"""

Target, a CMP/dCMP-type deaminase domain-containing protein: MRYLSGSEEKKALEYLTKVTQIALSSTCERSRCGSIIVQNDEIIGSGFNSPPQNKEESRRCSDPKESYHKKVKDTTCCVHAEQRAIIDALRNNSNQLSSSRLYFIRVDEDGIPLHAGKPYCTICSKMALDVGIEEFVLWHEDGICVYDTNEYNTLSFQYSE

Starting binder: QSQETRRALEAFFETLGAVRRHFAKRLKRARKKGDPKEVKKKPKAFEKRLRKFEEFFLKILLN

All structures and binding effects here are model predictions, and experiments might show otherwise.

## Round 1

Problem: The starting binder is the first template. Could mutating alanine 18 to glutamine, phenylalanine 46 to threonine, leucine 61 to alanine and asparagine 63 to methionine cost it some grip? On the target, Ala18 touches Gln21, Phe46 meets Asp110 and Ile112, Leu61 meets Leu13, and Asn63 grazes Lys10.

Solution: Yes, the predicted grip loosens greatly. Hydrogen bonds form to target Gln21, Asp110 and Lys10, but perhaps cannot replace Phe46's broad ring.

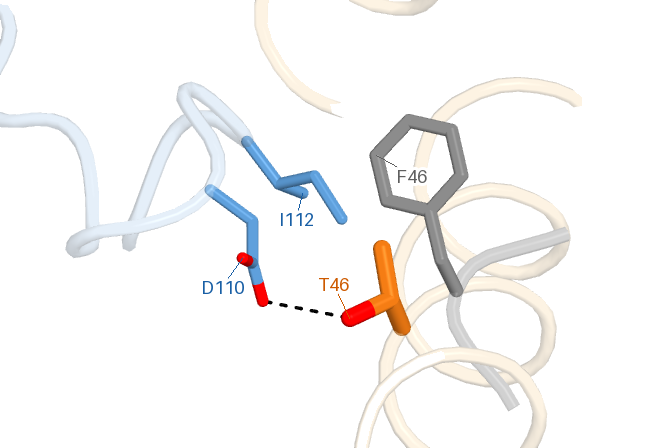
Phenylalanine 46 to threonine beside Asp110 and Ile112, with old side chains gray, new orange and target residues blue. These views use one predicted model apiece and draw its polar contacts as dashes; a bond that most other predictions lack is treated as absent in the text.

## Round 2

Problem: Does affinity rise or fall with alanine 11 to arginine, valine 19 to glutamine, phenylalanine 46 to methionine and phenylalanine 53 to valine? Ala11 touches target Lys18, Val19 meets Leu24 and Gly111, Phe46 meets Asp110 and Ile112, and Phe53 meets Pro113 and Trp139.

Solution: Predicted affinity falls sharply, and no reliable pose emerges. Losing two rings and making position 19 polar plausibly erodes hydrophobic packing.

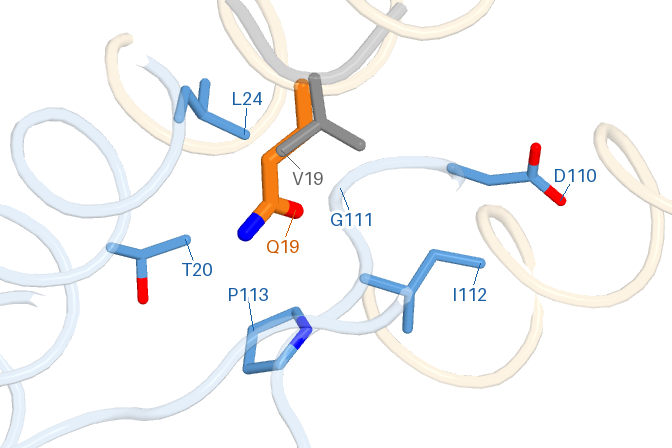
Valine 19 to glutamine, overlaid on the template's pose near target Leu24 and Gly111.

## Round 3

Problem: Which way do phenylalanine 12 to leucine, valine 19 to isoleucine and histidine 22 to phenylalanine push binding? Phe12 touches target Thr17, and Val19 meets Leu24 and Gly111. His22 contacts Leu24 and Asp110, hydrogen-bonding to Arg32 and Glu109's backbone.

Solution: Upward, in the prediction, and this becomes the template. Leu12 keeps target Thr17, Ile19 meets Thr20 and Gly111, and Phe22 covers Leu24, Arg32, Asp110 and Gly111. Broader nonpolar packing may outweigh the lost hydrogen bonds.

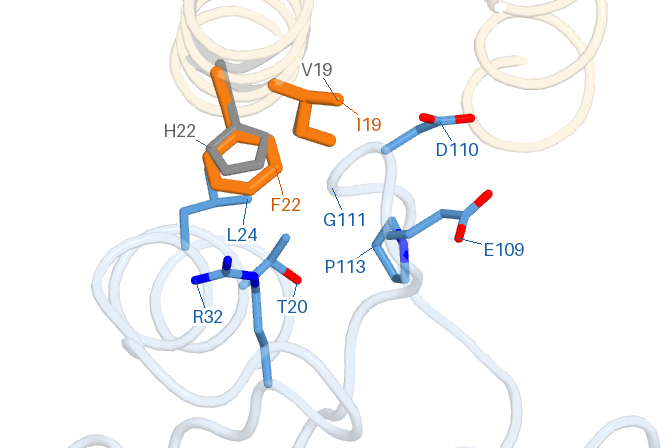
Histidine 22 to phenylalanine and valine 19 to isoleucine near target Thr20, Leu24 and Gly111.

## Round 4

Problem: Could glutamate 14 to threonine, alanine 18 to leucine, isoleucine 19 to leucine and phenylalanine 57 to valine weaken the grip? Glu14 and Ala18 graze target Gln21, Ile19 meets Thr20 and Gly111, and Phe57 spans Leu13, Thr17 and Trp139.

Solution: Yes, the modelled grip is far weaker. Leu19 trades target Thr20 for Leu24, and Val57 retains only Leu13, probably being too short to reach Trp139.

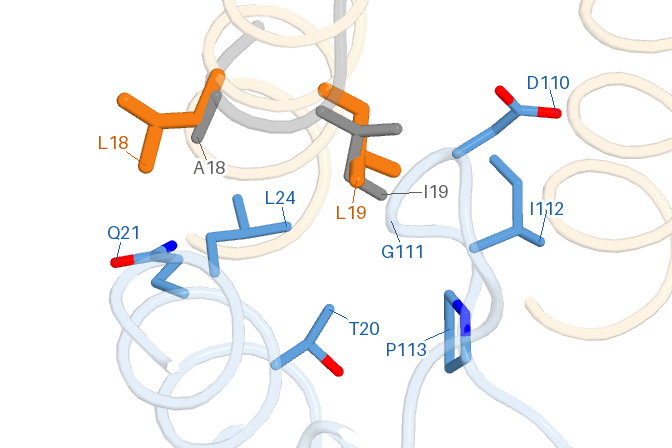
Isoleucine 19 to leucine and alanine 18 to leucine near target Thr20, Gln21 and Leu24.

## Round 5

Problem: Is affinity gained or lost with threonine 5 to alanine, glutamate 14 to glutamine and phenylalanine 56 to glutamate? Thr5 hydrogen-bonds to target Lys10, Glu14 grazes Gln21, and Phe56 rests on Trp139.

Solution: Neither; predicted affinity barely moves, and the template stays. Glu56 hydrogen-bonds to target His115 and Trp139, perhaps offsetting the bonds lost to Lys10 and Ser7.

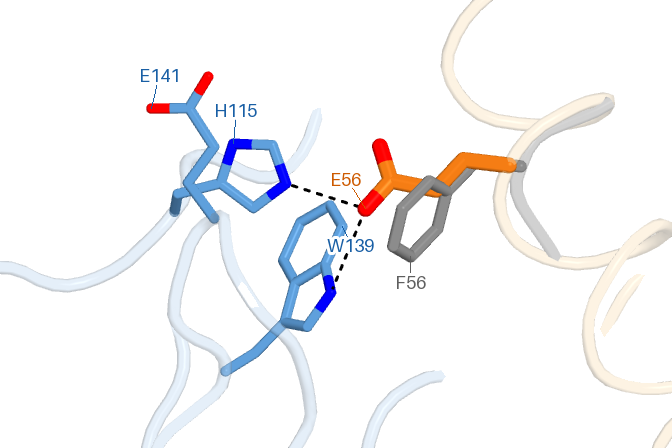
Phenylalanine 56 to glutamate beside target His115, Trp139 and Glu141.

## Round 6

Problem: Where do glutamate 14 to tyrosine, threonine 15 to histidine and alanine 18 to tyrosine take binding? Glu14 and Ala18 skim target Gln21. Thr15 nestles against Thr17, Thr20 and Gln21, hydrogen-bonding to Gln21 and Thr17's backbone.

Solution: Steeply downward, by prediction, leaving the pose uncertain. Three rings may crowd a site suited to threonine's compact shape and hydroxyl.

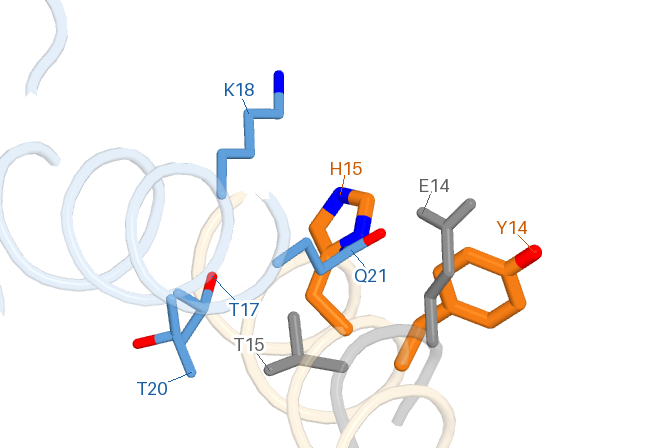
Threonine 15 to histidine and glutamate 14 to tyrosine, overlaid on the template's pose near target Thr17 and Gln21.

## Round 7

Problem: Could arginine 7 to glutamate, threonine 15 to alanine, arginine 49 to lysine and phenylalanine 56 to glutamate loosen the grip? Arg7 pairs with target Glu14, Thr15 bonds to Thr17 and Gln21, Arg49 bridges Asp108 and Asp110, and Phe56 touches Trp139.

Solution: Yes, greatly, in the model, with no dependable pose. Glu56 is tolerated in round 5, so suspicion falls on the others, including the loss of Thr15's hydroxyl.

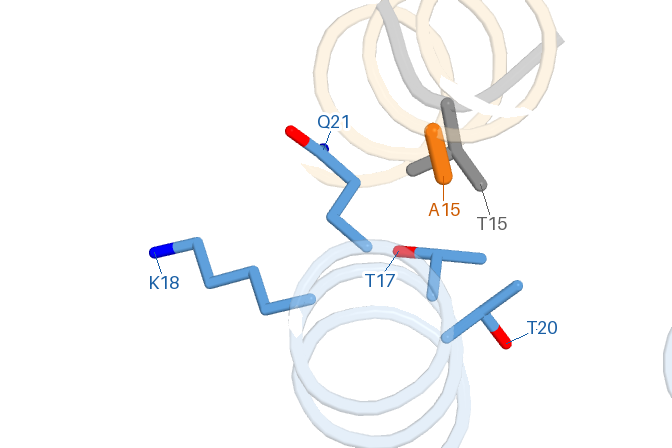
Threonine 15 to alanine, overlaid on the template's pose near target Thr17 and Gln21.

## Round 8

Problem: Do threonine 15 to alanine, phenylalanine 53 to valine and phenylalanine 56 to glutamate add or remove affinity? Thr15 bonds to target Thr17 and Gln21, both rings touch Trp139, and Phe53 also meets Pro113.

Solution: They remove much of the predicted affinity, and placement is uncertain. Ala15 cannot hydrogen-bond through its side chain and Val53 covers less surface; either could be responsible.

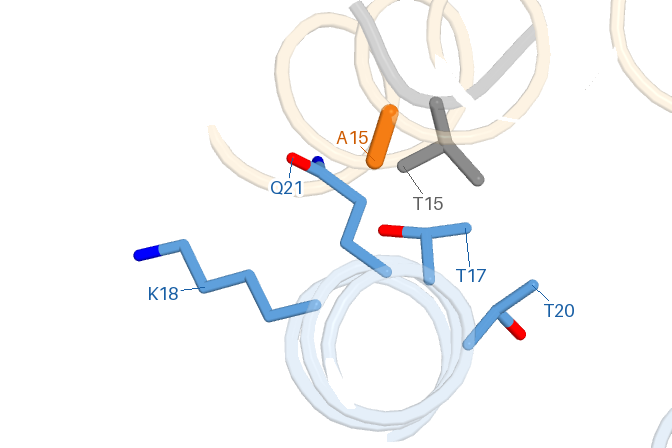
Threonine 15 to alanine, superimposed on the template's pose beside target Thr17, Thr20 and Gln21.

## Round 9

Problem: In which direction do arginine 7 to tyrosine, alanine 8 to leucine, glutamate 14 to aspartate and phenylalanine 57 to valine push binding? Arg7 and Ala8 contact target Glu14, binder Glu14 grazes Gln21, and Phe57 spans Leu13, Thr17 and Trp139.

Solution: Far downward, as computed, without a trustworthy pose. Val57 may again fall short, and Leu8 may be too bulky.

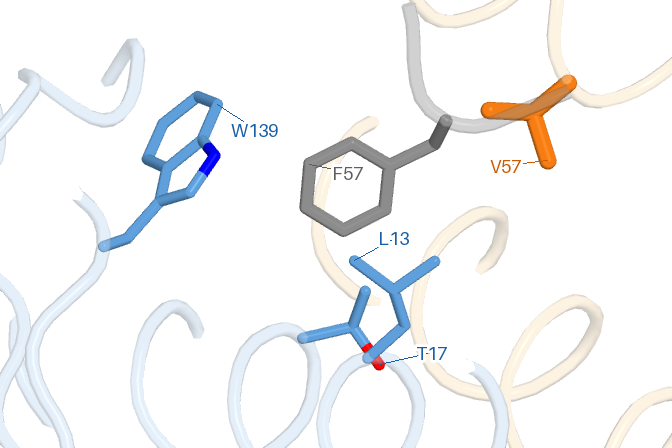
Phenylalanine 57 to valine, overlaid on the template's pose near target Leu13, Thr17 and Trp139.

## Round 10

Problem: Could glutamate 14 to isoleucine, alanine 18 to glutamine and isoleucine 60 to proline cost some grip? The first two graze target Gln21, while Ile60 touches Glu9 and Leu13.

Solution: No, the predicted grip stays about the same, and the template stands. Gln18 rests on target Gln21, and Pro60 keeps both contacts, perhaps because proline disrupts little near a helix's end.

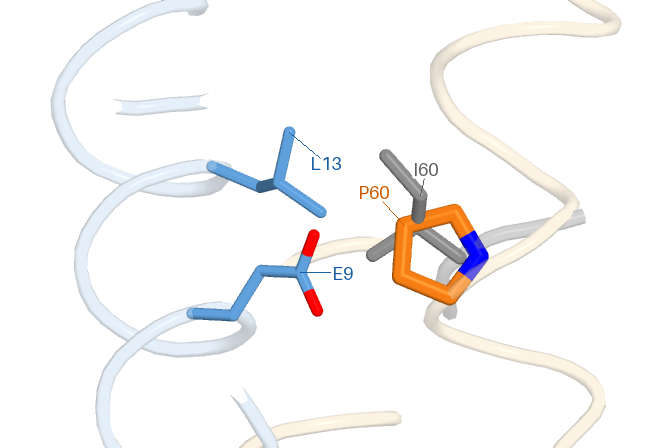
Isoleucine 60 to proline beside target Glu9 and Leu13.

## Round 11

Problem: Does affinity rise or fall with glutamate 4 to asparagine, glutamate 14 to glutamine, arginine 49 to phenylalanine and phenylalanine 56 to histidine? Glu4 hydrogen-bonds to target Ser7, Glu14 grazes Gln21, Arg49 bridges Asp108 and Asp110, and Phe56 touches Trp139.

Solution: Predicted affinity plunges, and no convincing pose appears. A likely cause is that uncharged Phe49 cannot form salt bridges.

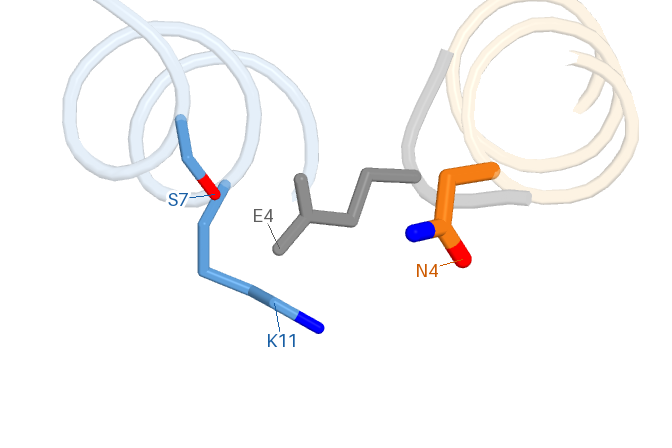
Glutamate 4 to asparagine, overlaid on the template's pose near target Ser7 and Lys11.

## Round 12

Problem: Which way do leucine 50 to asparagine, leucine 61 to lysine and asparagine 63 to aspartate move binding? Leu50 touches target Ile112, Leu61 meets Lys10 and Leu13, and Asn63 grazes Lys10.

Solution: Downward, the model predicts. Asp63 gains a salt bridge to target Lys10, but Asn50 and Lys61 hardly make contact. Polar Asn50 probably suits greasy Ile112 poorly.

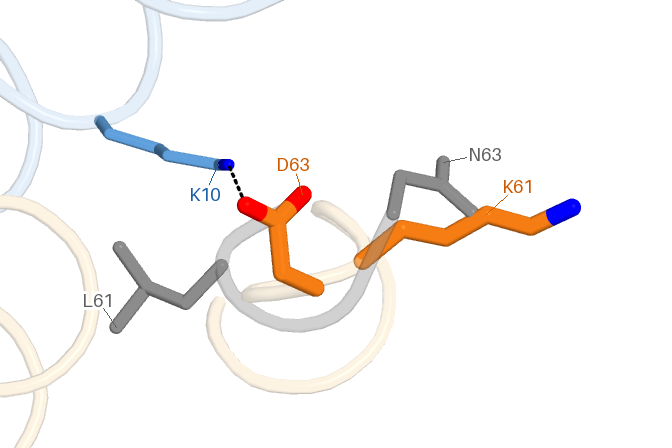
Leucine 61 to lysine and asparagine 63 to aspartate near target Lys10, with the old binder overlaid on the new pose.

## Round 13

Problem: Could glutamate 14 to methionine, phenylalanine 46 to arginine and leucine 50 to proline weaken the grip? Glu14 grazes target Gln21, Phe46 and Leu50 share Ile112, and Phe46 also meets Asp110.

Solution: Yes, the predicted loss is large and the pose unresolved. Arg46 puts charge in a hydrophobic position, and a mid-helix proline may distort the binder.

"""

**What to do:**
This exercise requires the lines of the entries containing the string "first".

**Output below:**
Problem: The starting binder is the first template. Could mutating alanine 18 to glutamine, phenylalanine 46 to threonine, leucine 61 to alanine and asparagine 63 to methionine cost it some grip? On the target, Ala18 touches Gln21, Phe46 meets Asp110 and Ile112, Leu61 meets Leu13, and Asn63 grazes Lys10.
Problem: Could glutamate 14 to isoleucine, alanine 18 to glutamine and isoleucine 60 to proline cost some grip? The first two graze target Gln21, while Ile60 touches Glu9 and Leu13.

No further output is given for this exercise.